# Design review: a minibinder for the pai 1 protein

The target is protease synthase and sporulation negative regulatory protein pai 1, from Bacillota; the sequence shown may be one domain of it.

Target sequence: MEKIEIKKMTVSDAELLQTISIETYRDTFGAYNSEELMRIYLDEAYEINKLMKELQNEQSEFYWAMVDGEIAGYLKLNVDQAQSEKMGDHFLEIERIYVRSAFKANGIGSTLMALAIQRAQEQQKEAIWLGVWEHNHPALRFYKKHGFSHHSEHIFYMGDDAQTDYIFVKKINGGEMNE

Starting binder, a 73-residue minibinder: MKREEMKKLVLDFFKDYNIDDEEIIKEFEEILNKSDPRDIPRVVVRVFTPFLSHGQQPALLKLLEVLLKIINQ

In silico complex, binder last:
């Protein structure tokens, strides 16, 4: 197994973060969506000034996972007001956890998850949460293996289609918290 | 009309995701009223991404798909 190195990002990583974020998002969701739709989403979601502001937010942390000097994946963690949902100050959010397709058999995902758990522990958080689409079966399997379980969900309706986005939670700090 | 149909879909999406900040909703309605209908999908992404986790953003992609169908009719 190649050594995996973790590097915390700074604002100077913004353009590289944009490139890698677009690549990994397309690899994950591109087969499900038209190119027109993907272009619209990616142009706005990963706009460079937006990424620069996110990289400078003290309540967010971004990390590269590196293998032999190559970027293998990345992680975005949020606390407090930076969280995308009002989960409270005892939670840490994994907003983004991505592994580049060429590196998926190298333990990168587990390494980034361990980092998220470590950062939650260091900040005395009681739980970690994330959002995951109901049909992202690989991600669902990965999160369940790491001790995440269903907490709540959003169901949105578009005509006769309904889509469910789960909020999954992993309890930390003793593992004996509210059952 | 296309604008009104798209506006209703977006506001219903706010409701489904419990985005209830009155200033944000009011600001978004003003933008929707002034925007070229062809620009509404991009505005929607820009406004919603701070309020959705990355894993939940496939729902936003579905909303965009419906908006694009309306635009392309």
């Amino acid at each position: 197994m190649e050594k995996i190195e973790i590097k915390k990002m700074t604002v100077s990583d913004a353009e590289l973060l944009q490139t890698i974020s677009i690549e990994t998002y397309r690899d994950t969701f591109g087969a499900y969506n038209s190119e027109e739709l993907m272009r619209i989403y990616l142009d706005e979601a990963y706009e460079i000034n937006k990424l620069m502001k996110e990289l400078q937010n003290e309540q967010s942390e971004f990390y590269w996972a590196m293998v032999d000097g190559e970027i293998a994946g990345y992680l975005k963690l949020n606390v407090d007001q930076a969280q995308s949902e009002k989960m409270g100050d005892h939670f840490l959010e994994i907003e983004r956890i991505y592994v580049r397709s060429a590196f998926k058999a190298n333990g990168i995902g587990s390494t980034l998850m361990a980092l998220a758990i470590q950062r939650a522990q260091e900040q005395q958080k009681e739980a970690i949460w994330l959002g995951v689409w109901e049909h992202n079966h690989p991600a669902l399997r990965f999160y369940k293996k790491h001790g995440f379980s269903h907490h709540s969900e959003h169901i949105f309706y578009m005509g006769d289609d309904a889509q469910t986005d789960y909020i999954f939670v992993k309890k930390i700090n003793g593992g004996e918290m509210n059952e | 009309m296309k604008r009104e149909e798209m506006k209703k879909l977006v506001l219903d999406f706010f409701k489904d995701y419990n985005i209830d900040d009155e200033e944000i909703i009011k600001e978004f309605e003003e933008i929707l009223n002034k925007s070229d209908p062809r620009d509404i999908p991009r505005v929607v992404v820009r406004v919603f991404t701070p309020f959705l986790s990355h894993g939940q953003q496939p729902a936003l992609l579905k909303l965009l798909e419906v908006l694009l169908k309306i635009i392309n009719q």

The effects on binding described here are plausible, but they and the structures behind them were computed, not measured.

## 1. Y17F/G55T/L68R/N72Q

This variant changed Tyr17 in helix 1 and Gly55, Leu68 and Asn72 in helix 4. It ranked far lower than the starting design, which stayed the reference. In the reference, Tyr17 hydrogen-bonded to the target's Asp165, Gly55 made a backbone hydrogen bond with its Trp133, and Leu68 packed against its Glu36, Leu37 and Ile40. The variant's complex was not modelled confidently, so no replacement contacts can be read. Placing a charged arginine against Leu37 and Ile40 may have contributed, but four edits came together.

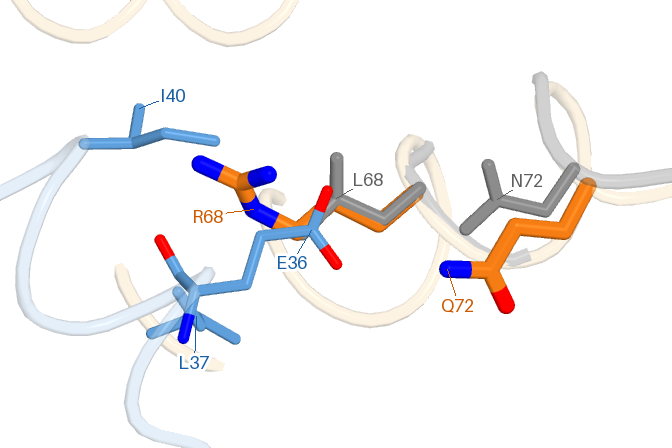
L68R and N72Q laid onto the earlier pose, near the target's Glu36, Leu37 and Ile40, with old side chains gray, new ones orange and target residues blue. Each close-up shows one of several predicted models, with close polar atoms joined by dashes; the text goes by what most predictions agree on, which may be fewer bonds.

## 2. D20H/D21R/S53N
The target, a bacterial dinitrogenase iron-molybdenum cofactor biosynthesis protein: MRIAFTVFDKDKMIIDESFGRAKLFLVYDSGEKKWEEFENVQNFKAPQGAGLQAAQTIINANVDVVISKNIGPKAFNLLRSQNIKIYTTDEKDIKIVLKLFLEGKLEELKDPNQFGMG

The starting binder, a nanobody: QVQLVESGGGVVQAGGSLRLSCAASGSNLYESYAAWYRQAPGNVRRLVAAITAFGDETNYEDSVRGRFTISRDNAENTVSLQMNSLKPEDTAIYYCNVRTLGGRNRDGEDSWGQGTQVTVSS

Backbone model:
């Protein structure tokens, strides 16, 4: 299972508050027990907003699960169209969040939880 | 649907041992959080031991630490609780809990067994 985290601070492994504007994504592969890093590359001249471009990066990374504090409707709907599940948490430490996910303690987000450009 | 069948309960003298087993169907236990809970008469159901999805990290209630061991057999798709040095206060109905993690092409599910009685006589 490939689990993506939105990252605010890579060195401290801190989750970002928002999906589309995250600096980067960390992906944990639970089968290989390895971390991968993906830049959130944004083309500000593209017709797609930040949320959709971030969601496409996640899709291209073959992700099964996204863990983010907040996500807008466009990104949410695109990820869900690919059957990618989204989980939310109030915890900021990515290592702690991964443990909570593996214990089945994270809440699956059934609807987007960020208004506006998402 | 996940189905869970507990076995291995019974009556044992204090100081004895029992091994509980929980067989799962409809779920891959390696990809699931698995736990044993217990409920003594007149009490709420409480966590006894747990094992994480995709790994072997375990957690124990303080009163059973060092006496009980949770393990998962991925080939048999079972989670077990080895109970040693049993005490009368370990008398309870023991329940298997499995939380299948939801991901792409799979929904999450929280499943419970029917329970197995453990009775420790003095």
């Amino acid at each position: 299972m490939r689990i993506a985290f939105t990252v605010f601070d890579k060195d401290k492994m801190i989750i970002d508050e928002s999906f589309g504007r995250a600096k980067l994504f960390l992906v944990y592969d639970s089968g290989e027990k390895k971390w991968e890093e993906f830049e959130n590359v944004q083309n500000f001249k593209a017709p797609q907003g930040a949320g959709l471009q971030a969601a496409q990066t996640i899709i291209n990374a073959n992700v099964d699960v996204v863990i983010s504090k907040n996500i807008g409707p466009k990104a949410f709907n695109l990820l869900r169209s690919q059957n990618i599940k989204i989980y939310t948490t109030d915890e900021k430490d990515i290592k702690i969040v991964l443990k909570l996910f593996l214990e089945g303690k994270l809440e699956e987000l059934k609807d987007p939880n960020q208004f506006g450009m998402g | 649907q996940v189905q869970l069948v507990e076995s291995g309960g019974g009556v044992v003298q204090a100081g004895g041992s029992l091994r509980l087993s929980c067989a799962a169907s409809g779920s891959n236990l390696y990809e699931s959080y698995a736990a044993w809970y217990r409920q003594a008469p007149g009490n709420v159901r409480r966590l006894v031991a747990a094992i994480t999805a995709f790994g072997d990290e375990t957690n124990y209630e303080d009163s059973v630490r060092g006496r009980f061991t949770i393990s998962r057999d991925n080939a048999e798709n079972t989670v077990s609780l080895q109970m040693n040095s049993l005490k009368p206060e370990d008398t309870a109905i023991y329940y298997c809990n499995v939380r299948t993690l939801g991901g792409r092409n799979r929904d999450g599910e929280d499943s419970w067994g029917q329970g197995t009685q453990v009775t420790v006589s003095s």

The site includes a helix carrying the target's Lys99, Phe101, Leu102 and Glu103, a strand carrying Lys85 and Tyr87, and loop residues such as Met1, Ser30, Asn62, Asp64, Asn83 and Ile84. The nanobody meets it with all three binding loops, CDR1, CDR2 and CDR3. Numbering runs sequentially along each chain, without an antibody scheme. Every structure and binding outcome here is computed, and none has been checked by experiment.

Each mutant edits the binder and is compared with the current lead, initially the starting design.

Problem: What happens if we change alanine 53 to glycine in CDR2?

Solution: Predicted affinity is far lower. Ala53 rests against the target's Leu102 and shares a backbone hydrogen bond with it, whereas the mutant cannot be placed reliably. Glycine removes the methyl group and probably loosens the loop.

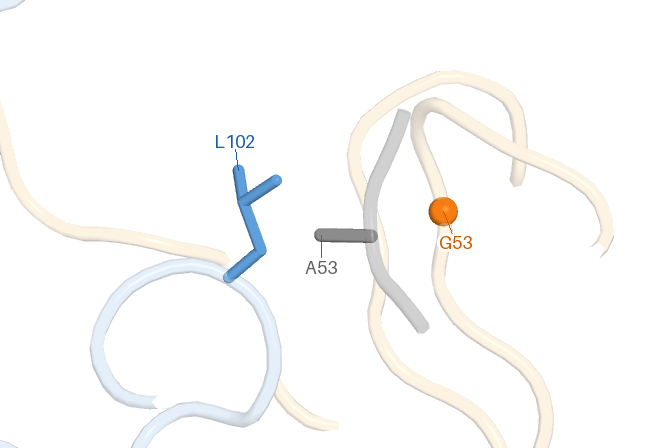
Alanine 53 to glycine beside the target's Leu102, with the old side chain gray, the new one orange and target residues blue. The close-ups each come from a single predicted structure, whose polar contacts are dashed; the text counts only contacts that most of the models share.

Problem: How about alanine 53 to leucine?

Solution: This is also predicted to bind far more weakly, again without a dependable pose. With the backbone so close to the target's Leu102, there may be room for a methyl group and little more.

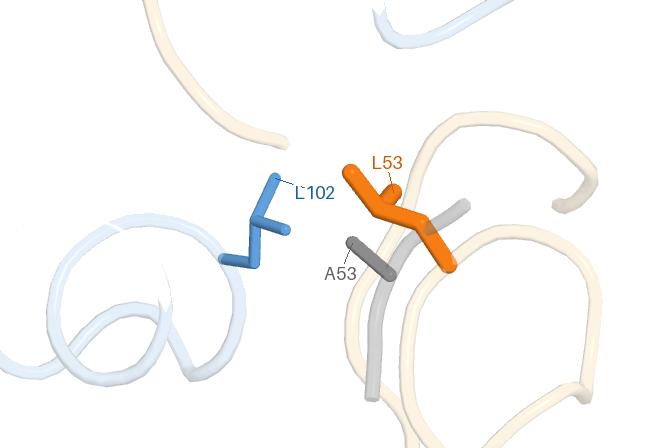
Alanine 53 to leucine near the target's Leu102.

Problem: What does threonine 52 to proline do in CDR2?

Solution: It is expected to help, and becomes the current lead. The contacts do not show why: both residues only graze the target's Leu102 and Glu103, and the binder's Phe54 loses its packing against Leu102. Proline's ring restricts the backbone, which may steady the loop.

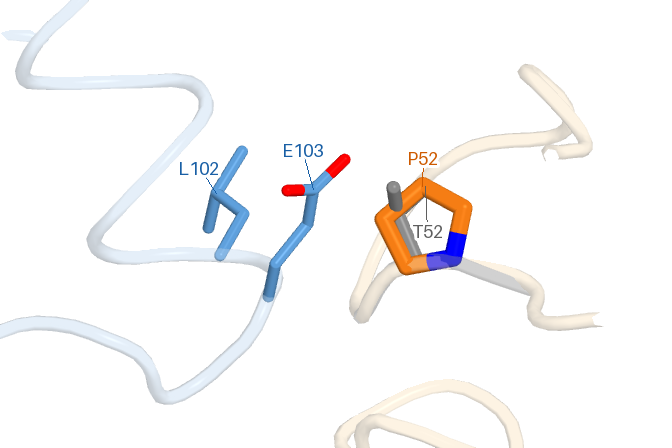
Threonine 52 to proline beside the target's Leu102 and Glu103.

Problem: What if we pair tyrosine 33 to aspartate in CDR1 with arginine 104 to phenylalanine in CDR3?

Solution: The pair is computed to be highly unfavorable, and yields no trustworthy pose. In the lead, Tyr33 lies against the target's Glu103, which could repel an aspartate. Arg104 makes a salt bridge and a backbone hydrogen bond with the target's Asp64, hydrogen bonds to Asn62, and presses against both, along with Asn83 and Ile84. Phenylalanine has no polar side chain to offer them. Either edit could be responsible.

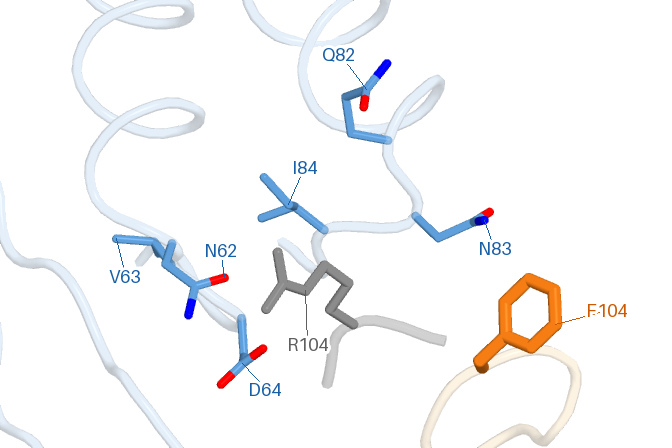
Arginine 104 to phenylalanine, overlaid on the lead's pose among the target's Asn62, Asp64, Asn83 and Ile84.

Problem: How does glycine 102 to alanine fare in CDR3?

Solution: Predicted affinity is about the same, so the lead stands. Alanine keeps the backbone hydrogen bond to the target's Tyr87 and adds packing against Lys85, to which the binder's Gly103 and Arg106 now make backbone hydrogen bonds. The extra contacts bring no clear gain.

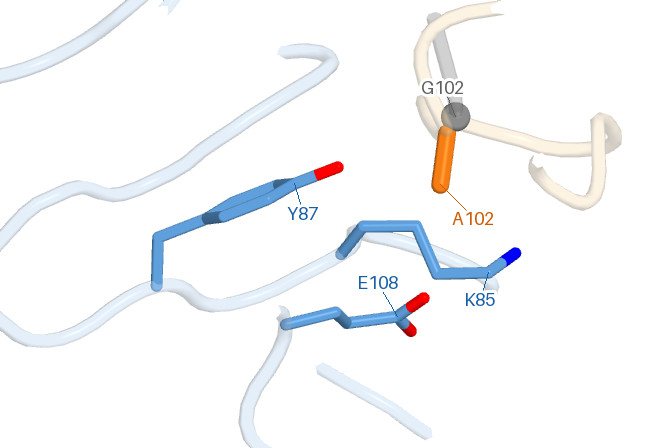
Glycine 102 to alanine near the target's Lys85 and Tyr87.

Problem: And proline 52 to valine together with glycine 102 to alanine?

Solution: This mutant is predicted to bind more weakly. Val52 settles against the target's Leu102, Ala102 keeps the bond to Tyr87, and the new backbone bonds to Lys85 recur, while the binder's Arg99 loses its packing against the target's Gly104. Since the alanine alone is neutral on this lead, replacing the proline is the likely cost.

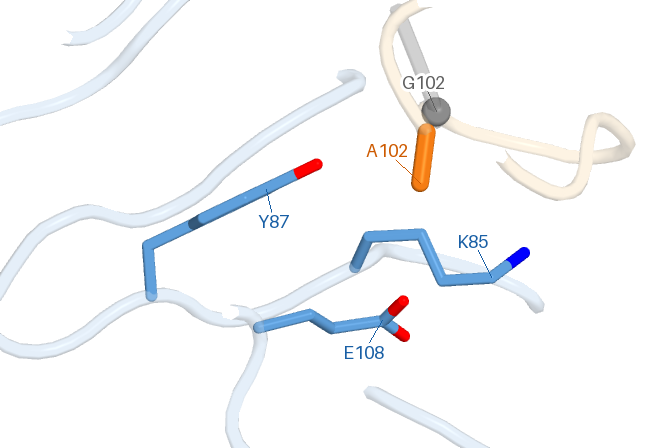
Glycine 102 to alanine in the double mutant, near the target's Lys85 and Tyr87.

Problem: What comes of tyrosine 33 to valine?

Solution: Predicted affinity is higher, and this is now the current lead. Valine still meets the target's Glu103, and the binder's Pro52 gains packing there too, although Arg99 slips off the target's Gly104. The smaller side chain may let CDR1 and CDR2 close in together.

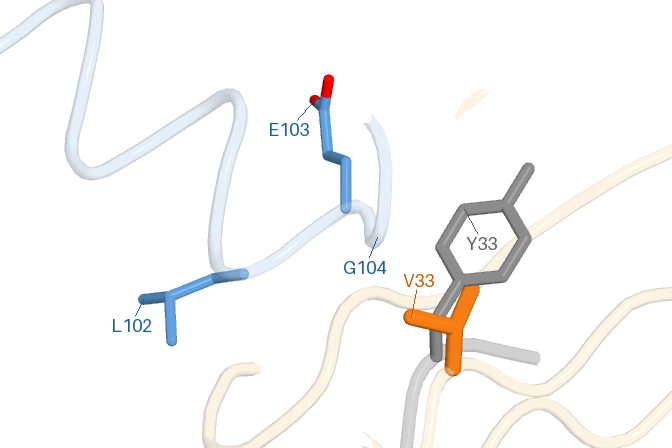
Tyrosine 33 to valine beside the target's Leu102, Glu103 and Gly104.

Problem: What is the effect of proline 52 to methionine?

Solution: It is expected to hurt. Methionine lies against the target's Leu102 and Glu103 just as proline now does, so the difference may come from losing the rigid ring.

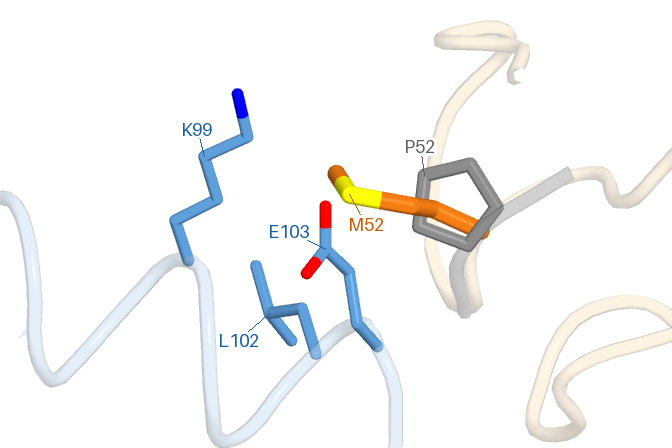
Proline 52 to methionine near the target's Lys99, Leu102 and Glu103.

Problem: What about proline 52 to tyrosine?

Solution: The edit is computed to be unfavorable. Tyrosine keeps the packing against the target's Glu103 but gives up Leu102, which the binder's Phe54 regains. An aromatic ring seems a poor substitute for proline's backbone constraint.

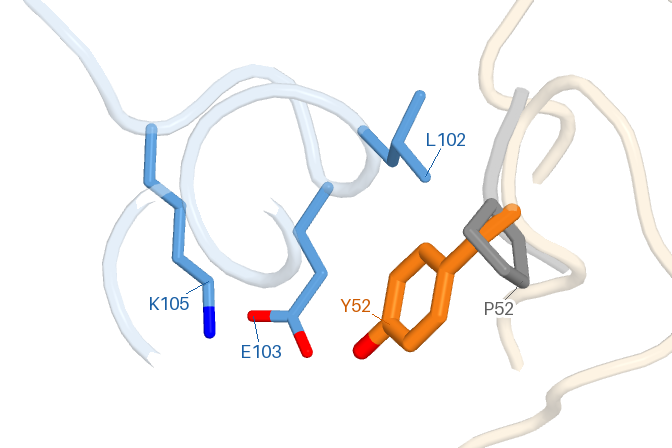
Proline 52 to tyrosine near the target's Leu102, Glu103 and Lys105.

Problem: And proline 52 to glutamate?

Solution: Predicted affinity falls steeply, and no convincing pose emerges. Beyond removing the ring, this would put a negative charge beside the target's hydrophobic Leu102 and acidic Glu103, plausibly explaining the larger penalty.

- [What to work on]: Everything above from the line containing "Arginine 104 to phenylalanine, overlaid" down to the line containing "Problem: What is" is to be duplicated exactly, both lines included, and the pictures are to be omitted.

- [Response]:
Arginine 104 to phenylalanine, overlaid on the lead's pose among the target's Asn62, Asp64, Asn83 and Ile84.

Problem: How does glycine 102 to alanine fare in CDR3?

Solution: Predicted affinity is about the same, so the lead stands. Alanine keeps the backbone hydrogen bond to the target's Tyr87 and adds packing against Lys85, to which the binder's Gly103 and Arg106 now make backbone hydrogen bonds. The extra contacts bring no clear gain.

Glycine 102 to alanine near the target's Lys85 and Tyr87.

Problem: And proline 52 to valine together with glycine 102 to alanine?

Solution: This mutant is predicted to bind more weakly. Val52 settles against the target's Leu102, Ala102 keeps the bond to Tyr87, and the new backbone bonds to Lys85 recur, while the binder's Arg99 loses its packing against the target's Gly104. Since the alanine alone is neutral on this lead, replacing the proline is the likely cost.

Glycine 102 to alanine in the double mutant, near the target's Lys85 and Tyr87.

Problem: What comes of tyrosine 33 to valine?

Solution: Predicted affinity is higher, and this is now the current lead. Valine still meets the target's Glu103, and the binder's Pro52 gains packing there too, although Arg99 slips off the target's Gly104. The smaller side chain may let CDR1 and CDR2 close in together.

Tyrosine 33 to valine beside the target's Leu102, Glu103 and Gly104.

Problem: What is the effect of proline 52 to methionine?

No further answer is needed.